With all the running around town that needed to be done, I spent the majority of the time in the driver’s seat. On the first day we bought a map book for Leicester which helped us get accustomed to the city layout and greatly expanded the radius of the city we could venture into with the security of knowing we would be able to find our way back home again without having to go through the maze that is the town centre. The town centre is a nightmare for cars with all the one-way streets, single-lane roads and pedestrian thoroughfares.

The drivers in Leicester are an interesting bunch. On the one hand they are very courteous and considerate. We live on a busy road and it isn’t uncommon for a car to stop, holding up traffic behind him, in order to let us into traffic. Frequently this happens when we are trying to cross to the opposite side of the road where there isn’t space for us. The stopped car will patiently wait until we can cross before continuing along, unblocking the long line of cars waiting behind him.

On the other hand, the driver’s must be puzzled by the useless pieces of equipment inside their cars. For instance, there is something on the steering column that juts out at a right angle. If one should accidentally bump this lever, it beeps annoyingly and flashes a green arrow on the dashboard to alert the driver to the fact that it is no longer in its proper position. British drivers must wonder why such a thing comes installed in all cars. The bright 10% (probably foreigners) have noticed it can be useful to purposely use this device before changing lanes, but the majority have not clued in.

After living in Amsterdam, shopping in Leicester is a dream. I forgot how convenient big-box stores can be. There is something generic about shopping in them, but when you need a specific item, they can prove to be very handy, not to mention cheaper than going to small specialty shops for each item.

In Amsterdam there is one grocery store chain that dominates the city; actually, it dominates the country: Albert Hein. It has a stronghold on the market. The only other option is to shop at independent green grocers or specialty shops. The Albert Heins are small and usually have a limited selection; however they are the only grocery stores to go to buy everything you need at once.

In Leicester there is Sainsburys and ASDA; both of which are national chains. Sainsburys has small locations in the residential areas and large mega stores on the outskirts of town. ASDA is like Costco in scope and size and there are only two that I know of in Leicester because they are simply too big to have in every neighbourhood. They are open 24 hours a day for the majority of the week and, like many stores here, are open on Sundays. That was a convenience I missed in Amsterdam

Shopping for food here is an immense pleasure since the selection is astounding and the prices are cheaper than I thought. Also, I find British food to be quite appealing, at least from the perspective of the grocery stores. We have yet to venture out much in the way of dining out.
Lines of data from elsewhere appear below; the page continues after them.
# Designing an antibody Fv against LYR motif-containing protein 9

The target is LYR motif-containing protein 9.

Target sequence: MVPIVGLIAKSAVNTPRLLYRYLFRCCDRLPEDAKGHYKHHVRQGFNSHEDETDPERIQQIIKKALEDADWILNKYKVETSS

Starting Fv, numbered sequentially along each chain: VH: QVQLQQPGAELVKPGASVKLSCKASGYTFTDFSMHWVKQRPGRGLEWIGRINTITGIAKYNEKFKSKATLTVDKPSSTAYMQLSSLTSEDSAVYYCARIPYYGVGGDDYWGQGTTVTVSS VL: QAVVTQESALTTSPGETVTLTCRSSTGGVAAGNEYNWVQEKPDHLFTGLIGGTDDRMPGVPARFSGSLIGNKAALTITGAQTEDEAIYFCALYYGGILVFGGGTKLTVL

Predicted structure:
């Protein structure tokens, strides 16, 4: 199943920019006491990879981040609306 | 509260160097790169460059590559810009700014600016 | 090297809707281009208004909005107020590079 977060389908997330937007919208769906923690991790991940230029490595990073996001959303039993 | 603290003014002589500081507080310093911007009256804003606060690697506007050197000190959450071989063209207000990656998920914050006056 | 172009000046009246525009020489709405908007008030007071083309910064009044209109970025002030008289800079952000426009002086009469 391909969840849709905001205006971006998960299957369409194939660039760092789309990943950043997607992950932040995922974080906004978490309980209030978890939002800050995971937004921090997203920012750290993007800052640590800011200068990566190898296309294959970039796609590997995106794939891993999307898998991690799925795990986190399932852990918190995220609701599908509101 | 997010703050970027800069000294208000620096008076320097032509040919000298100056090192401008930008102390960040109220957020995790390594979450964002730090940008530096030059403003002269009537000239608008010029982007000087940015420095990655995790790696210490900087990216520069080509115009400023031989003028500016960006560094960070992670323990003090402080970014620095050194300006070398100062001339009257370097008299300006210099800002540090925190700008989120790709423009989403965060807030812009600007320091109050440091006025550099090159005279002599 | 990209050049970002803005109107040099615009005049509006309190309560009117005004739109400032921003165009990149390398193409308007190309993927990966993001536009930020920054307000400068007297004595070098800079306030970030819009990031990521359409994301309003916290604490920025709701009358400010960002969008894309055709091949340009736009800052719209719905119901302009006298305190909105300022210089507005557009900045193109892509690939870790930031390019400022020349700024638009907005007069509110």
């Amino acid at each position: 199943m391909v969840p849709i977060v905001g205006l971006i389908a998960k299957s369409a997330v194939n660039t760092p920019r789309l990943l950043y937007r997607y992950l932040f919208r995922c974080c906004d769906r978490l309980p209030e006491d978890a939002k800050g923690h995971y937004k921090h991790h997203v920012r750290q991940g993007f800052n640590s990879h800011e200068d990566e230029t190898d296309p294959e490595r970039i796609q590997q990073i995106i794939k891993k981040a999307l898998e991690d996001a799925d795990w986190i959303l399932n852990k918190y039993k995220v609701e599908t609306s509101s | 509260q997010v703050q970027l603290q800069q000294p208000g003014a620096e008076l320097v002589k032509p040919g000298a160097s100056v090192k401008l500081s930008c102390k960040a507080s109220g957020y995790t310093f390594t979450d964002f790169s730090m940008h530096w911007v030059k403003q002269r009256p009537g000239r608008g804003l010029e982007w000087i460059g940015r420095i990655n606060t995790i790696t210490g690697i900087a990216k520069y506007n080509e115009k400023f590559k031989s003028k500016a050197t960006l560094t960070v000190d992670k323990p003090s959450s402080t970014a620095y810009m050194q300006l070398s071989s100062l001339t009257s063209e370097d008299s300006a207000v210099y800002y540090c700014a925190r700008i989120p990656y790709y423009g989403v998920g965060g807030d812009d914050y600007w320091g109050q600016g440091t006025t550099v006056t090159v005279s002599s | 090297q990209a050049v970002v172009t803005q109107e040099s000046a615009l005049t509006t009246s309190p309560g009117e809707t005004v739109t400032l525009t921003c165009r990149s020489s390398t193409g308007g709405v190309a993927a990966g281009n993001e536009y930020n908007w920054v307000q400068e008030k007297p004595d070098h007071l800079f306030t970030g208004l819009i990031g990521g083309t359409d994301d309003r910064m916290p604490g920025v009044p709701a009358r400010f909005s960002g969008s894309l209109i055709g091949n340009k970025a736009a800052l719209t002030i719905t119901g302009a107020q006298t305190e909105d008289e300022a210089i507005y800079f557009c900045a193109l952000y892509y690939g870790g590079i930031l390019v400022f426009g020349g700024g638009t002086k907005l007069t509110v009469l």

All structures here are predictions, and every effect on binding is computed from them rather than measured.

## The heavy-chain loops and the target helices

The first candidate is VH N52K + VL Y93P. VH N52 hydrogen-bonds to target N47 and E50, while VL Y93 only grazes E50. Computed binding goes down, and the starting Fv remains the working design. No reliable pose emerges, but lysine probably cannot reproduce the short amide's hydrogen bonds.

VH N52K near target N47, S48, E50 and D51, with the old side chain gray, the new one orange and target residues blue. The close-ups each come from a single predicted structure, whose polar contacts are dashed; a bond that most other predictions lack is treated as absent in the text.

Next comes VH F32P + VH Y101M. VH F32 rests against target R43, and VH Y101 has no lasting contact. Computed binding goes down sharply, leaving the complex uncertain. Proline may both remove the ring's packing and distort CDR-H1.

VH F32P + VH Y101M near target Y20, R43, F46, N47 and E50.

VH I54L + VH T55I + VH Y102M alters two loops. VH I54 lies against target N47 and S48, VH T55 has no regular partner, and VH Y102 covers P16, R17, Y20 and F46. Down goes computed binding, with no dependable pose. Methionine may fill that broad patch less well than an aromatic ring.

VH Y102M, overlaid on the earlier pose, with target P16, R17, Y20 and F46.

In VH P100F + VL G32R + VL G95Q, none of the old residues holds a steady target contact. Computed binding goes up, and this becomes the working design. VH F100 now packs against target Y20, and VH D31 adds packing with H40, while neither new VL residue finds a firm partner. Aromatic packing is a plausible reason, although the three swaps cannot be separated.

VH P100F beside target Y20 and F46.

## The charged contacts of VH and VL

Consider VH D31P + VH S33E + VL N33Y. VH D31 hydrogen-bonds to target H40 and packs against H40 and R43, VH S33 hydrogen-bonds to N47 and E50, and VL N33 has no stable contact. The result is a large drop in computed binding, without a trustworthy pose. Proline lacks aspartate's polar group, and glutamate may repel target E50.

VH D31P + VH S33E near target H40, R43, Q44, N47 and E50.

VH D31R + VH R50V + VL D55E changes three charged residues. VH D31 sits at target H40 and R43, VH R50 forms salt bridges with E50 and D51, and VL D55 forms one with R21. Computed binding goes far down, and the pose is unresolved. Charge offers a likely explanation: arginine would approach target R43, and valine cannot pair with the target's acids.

The people seem friendly and nice, except when you are in a shop and require service. Then they need to literally be told “I need you to help me with so and so” in order to get them to slowly hop to action. They recognize that we are customers and that they are the service staff, but seem to have a bit of difficulty putting it together to come to the concept of customer service.

I knew I would miss Amsterdam and so I decided to bring a small piece of it with me. When I first arrived in Amsterdam I found a little shop that sold perfectly sculpted Amsterdam canal houses. I was immediately taken by them and vowed to return when it was time to leave.
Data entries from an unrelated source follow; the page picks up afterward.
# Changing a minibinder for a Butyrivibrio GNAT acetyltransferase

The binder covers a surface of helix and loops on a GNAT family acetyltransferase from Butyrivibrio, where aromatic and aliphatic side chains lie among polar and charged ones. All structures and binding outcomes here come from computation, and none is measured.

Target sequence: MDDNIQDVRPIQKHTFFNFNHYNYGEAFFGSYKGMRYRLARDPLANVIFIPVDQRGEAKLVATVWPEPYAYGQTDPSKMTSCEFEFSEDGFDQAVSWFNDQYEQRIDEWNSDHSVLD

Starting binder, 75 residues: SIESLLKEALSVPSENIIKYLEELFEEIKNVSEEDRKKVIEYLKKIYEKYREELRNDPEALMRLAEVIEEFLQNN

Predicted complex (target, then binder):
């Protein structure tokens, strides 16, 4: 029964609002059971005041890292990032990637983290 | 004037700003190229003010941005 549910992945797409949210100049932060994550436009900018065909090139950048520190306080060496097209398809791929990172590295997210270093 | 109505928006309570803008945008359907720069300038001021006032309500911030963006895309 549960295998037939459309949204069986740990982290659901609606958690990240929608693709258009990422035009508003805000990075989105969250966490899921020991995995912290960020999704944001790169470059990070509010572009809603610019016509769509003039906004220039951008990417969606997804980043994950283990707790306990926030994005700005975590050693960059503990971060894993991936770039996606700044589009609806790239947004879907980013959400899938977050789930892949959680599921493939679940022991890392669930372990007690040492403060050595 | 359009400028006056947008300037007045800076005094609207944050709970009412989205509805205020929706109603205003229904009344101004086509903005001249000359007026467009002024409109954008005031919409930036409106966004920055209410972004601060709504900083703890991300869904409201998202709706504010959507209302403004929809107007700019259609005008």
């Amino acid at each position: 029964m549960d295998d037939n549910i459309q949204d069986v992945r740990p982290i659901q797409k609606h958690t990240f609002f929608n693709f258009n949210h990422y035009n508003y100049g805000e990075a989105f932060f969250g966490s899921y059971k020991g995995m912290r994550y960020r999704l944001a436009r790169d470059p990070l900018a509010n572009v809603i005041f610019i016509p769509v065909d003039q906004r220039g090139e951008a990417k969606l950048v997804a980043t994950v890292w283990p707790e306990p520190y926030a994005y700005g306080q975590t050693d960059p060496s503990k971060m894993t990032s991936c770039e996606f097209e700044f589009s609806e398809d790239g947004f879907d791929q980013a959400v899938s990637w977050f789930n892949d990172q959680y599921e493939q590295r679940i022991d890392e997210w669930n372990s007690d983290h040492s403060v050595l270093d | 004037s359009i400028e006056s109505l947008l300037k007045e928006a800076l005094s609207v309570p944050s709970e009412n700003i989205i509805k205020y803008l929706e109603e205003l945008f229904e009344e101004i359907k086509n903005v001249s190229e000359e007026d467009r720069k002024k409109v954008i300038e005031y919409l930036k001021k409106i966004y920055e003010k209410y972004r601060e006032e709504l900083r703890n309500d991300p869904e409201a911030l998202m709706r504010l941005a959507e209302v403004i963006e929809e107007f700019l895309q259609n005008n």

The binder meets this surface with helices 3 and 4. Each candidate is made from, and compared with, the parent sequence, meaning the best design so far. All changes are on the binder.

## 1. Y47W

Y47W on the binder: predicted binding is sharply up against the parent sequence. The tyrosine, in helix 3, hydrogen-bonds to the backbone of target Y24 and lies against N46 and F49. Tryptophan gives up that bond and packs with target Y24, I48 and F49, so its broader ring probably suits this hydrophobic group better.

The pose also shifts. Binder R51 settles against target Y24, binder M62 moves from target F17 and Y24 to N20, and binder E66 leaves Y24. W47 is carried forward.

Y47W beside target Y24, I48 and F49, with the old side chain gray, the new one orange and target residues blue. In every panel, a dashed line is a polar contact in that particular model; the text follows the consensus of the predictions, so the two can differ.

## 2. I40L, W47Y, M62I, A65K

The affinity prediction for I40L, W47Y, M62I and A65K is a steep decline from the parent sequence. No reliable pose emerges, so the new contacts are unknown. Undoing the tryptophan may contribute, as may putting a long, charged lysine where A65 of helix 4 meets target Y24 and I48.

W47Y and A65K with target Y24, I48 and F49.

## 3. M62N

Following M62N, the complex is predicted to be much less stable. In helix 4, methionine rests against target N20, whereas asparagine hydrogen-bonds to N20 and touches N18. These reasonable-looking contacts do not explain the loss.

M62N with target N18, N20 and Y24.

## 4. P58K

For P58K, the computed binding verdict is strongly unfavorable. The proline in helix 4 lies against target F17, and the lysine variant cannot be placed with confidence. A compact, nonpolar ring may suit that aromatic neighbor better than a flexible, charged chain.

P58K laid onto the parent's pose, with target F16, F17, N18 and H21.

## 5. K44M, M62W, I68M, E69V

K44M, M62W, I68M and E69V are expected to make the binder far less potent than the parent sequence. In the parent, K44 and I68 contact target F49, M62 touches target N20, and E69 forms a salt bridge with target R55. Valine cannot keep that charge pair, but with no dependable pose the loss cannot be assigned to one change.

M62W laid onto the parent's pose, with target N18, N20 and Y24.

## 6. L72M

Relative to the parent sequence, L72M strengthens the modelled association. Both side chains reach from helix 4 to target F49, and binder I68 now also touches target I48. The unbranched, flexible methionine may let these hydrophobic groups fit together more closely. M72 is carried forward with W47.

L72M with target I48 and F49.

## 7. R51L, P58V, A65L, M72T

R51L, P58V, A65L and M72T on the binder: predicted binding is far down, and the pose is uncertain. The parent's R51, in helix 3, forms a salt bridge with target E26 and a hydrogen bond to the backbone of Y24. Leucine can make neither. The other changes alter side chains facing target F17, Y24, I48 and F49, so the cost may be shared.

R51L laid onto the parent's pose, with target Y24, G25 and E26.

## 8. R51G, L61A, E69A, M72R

A week before departing from Amsterdam I returned to the shop whose window I had gazed through many times over the past year and a half. The shop keeper was a lovely woman and we spent the next three quarters of an hour chatting about anything and everything. Incidentally, during WW II her family had hidden a Jew in an upstairs cupboard.

All the little replicas are actual buildings reproduced exactly. On the bottom of each one is the address of the real building and the shop keeper had a photo album of the corresponding buildings to show how precise they were. I picked three I liked, all measuring between 3 and 3 ½ inches in height and carved out of stone.

Now, I will have a small piece of Amsterdam with me regardless where I go.